_Work item:_ Pull out every line in the data that has the string "outcomes" in it.

_Provided entries:_

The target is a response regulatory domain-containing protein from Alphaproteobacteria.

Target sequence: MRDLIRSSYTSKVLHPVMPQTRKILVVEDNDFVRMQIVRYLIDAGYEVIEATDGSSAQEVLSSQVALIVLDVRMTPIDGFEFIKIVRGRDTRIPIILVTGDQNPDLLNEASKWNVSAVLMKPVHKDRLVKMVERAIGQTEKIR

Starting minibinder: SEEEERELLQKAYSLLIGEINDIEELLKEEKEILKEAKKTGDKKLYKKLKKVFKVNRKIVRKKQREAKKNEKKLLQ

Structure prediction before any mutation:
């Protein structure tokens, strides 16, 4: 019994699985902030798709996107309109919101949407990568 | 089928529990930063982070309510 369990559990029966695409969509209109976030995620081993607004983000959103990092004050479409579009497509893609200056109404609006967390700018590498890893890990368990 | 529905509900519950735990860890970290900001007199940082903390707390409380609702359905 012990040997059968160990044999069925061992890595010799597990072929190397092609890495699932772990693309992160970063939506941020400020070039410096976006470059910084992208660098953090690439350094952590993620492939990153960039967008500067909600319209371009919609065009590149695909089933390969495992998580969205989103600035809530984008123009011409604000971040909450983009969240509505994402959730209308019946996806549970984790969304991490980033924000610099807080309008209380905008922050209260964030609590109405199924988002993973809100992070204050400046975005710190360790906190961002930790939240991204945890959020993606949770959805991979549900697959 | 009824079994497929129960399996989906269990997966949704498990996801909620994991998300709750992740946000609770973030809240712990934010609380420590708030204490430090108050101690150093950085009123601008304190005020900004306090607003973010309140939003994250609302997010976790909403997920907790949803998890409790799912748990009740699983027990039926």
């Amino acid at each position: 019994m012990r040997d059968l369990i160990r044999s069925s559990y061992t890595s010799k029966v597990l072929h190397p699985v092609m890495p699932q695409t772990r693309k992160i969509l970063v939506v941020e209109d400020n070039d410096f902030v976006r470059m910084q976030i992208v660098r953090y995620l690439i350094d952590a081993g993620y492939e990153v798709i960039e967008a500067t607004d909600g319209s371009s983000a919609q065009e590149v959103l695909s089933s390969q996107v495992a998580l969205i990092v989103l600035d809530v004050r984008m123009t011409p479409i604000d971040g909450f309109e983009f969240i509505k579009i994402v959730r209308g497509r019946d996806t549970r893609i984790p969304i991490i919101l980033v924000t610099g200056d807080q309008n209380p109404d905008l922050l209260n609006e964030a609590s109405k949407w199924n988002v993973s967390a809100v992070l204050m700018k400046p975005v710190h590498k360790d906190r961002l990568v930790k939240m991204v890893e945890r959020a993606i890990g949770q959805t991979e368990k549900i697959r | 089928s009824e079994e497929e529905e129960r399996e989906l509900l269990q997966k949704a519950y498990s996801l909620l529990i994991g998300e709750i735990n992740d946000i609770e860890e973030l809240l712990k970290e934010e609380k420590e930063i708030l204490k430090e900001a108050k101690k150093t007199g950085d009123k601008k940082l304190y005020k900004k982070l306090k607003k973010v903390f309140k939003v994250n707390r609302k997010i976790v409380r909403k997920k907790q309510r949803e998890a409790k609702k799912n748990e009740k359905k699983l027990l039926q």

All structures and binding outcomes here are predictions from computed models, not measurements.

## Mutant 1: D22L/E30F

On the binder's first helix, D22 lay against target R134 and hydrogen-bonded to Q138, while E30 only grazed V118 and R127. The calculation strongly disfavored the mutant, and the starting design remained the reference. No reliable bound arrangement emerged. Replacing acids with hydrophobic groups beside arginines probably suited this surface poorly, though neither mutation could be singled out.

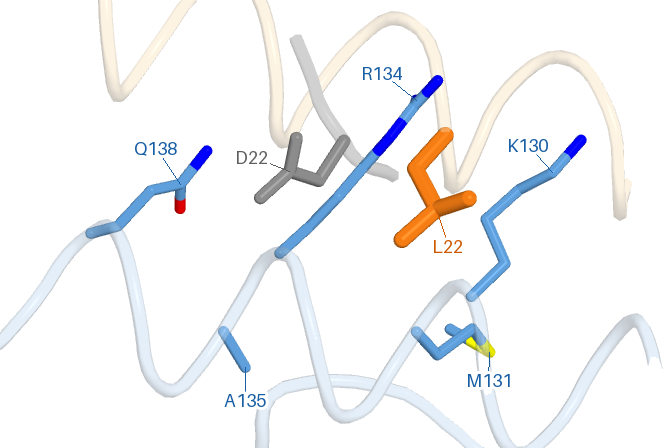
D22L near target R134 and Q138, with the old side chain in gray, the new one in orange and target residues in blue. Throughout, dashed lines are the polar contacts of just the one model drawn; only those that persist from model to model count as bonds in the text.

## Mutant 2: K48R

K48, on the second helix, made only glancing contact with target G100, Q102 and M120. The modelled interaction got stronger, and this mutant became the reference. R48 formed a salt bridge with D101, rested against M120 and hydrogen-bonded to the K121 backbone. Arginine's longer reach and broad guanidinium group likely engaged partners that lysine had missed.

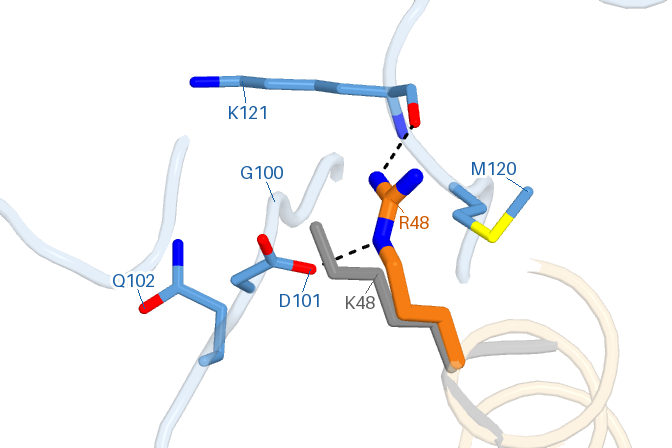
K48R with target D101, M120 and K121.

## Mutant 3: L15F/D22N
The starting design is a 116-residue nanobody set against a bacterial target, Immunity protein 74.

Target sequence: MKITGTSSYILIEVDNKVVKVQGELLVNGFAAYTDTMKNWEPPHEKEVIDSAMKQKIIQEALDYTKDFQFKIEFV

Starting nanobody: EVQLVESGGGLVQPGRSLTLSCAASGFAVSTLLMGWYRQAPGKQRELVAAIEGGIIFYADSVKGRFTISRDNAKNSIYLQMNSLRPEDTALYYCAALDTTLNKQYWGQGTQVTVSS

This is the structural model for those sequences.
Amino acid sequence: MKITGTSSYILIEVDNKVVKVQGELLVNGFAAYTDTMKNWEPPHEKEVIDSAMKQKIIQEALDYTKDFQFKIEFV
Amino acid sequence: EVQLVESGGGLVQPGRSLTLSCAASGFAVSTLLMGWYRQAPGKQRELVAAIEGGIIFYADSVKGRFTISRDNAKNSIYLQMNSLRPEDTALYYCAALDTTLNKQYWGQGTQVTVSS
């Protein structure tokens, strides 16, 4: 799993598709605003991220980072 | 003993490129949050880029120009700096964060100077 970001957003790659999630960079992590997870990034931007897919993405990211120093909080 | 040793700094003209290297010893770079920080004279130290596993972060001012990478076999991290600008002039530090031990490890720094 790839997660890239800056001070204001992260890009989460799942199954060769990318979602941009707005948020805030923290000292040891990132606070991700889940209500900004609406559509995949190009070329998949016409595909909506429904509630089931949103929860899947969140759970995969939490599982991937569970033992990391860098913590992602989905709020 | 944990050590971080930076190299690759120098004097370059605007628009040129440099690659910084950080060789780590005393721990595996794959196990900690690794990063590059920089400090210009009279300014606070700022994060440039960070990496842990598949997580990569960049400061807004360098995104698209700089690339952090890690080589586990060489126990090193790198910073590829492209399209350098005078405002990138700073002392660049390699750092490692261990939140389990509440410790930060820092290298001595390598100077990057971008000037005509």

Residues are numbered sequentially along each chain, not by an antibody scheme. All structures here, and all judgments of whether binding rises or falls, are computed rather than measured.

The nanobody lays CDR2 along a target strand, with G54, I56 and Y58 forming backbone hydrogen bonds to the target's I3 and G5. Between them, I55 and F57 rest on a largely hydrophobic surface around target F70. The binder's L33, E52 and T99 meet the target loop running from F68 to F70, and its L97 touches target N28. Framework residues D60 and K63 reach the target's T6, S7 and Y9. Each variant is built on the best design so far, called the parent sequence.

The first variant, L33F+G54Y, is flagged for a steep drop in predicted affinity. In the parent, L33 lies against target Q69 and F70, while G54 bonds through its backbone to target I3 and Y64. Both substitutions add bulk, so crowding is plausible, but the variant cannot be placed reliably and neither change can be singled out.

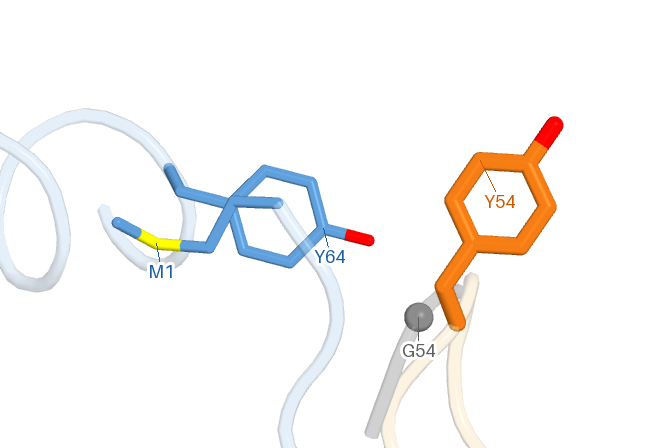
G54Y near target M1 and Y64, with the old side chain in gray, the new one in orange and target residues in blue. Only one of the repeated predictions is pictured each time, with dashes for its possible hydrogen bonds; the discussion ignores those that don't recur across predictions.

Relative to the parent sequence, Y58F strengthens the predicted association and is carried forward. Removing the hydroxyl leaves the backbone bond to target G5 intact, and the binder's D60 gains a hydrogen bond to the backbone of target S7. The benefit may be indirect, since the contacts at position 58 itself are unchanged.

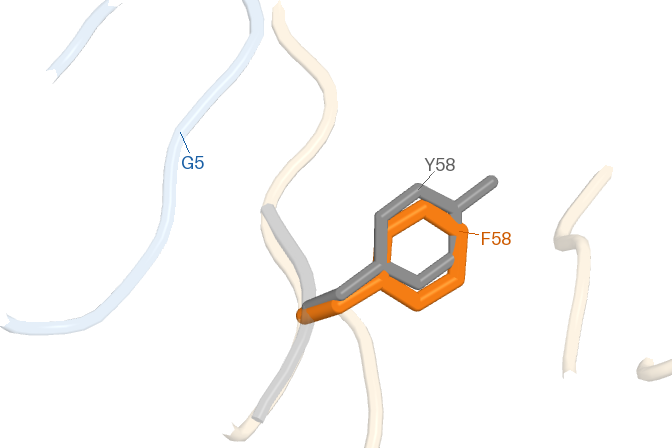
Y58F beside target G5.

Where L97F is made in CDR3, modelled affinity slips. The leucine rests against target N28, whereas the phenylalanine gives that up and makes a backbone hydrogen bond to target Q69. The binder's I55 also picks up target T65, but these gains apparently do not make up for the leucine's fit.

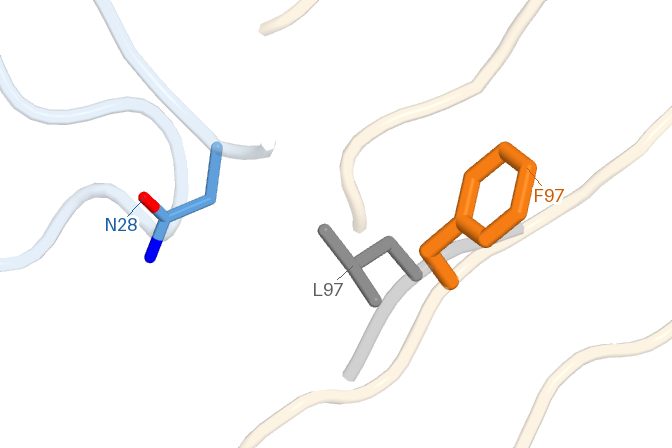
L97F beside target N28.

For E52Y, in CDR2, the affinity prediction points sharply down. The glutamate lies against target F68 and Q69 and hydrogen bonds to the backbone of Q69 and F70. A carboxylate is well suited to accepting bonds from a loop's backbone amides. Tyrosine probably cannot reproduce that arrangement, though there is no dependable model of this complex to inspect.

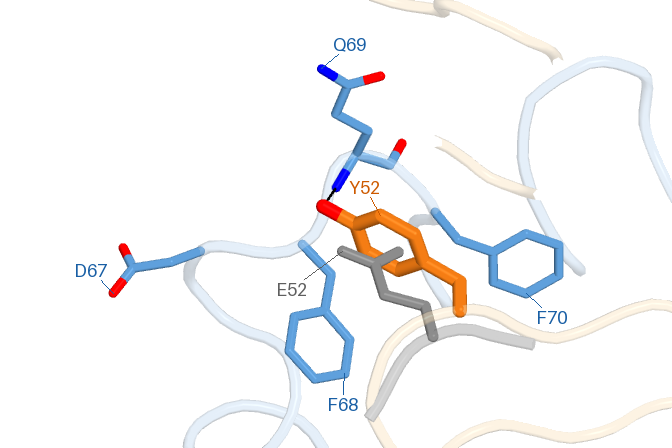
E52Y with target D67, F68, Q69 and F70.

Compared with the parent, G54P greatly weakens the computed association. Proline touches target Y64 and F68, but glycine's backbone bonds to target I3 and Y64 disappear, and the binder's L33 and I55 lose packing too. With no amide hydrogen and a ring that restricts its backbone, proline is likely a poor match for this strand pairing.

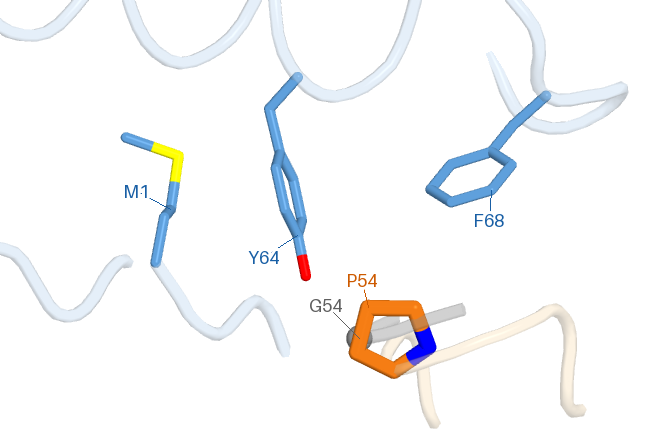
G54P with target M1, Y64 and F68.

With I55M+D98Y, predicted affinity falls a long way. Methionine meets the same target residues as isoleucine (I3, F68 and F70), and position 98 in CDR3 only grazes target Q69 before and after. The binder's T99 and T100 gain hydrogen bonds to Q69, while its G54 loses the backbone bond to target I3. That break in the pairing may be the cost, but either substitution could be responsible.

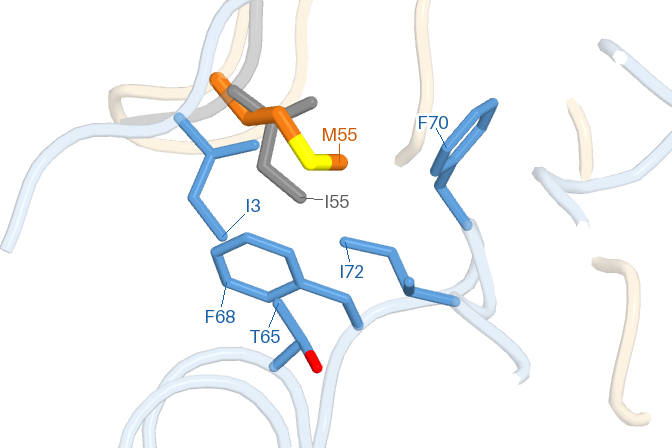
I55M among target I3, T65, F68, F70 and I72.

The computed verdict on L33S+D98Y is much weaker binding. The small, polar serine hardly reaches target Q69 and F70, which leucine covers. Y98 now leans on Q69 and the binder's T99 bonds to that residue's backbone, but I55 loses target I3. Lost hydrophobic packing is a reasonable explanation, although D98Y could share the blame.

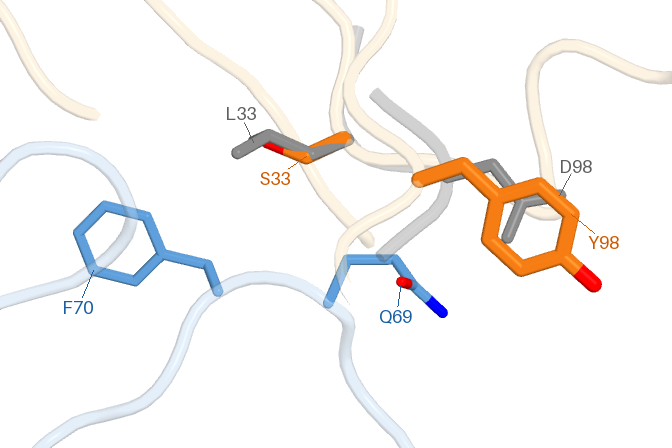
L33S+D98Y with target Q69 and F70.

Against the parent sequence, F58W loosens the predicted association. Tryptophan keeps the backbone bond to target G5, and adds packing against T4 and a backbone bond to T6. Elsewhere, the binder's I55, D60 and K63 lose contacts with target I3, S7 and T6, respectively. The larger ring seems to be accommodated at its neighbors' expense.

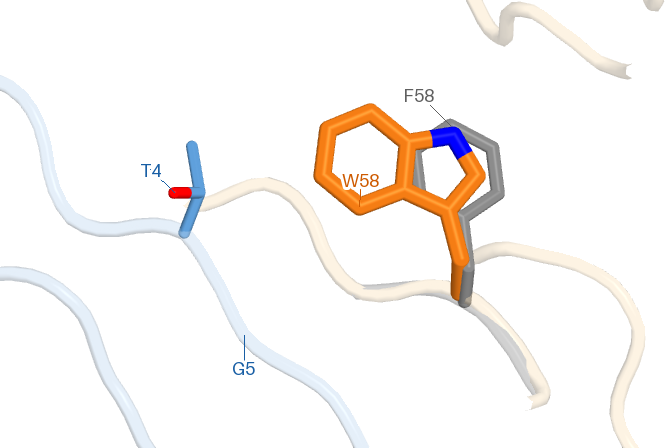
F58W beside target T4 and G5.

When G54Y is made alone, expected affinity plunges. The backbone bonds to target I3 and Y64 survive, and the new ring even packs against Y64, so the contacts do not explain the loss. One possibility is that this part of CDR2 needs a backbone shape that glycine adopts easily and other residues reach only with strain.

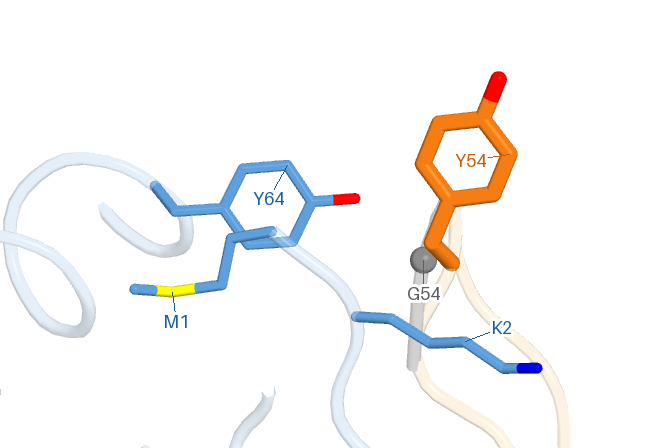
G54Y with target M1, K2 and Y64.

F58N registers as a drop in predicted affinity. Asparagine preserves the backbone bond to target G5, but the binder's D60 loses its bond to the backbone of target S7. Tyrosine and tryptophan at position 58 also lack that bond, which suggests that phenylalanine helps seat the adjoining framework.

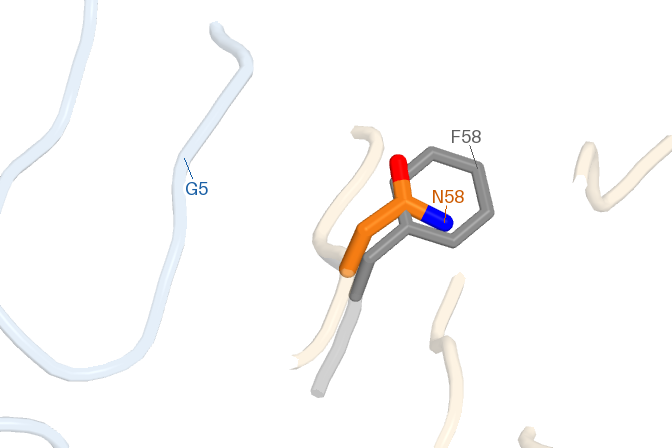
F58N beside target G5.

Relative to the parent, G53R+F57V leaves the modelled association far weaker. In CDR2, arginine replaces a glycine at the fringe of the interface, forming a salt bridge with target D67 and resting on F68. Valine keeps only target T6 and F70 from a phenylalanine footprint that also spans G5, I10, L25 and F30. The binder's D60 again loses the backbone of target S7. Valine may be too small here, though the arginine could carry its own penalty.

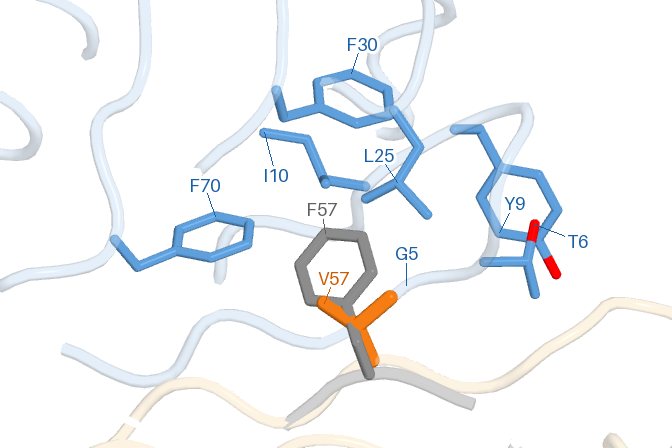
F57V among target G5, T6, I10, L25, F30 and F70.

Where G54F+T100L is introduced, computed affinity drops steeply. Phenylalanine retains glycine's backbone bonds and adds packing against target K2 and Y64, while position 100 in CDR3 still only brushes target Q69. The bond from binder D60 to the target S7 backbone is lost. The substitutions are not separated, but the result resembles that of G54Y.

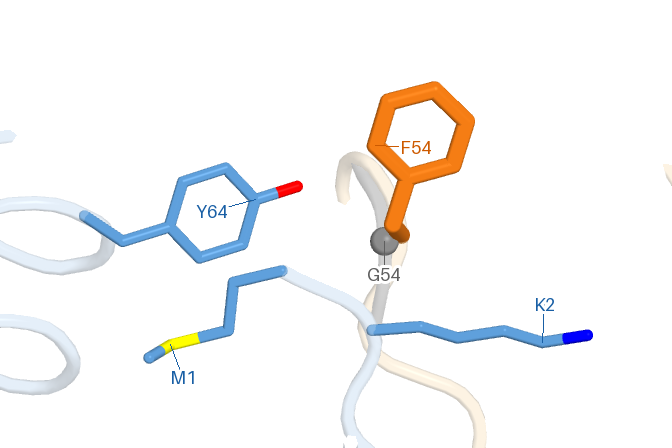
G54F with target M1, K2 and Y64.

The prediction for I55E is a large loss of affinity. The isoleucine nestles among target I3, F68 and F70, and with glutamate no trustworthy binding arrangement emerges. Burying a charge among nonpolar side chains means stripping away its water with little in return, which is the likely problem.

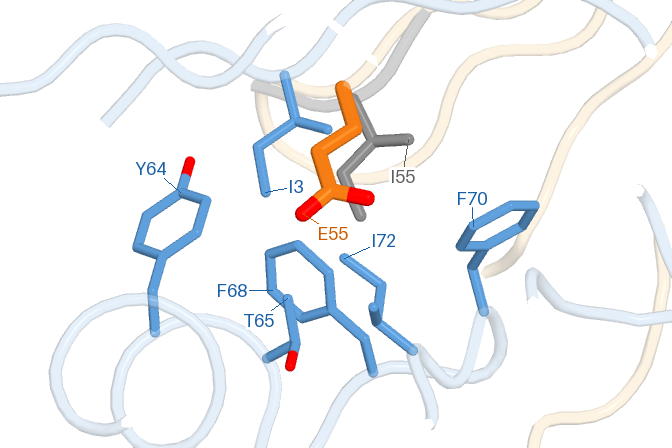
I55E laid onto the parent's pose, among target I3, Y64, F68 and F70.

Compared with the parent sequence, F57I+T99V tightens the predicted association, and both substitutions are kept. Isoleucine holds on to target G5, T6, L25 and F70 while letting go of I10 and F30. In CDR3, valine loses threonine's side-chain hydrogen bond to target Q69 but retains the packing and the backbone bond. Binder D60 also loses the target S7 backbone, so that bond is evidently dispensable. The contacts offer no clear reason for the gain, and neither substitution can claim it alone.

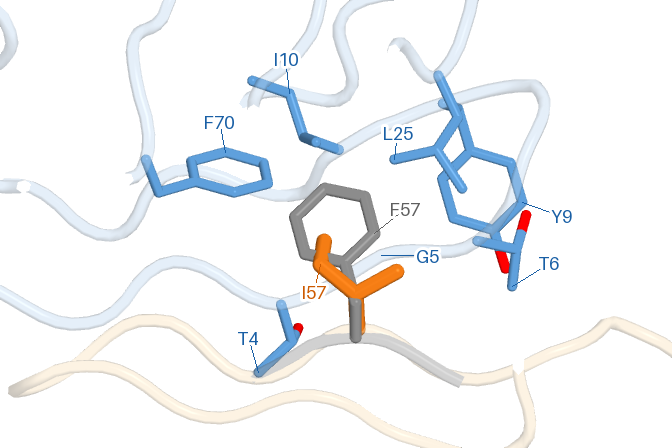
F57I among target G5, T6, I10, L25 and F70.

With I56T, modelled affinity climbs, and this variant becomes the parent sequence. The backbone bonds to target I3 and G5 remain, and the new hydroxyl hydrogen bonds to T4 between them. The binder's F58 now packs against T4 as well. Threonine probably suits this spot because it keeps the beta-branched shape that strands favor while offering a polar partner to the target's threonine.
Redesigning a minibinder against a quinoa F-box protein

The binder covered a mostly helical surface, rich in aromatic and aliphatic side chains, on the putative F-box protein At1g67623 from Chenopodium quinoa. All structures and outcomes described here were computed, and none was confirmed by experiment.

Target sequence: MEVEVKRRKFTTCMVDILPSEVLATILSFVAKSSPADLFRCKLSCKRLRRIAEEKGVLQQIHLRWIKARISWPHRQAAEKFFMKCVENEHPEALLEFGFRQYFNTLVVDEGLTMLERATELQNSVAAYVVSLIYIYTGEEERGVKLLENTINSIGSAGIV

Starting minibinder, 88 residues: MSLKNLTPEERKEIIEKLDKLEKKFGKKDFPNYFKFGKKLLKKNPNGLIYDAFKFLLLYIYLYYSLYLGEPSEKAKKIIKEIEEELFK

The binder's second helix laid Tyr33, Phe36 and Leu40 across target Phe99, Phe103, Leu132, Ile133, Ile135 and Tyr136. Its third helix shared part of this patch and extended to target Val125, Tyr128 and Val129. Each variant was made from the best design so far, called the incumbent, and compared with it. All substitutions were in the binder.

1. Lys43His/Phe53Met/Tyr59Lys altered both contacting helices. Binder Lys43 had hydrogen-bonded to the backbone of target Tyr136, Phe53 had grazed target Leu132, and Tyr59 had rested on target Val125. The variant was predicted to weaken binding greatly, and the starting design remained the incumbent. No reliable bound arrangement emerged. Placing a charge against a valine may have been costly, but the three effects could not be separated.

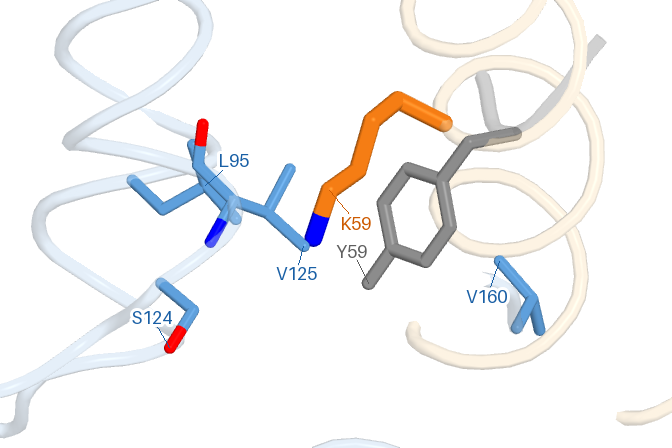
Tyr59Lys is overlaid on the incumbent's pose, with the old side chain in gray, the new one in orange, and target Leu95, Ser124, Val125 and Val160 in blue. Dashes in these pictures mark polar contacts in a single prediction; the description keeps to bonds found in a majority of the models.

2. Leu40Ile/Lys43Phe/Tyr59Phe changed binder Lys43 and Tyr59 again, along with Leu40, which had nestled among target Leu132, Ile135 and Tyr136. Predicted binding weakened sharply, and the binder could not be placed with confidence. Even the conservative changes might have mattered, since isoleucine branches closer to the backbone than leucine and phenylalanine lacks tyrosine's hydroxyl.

_Output for this exercise:_
All structures and binding outcomes here are predictions from computed models, not measurements.
The binder covered a mostly helical surface, rich in aromatic and aliphatic side chains, on the putative F-box protein At1g67623 from Chenopodium quinoa. All structures and outcomes described here were computed, and none was confirmed by experiment.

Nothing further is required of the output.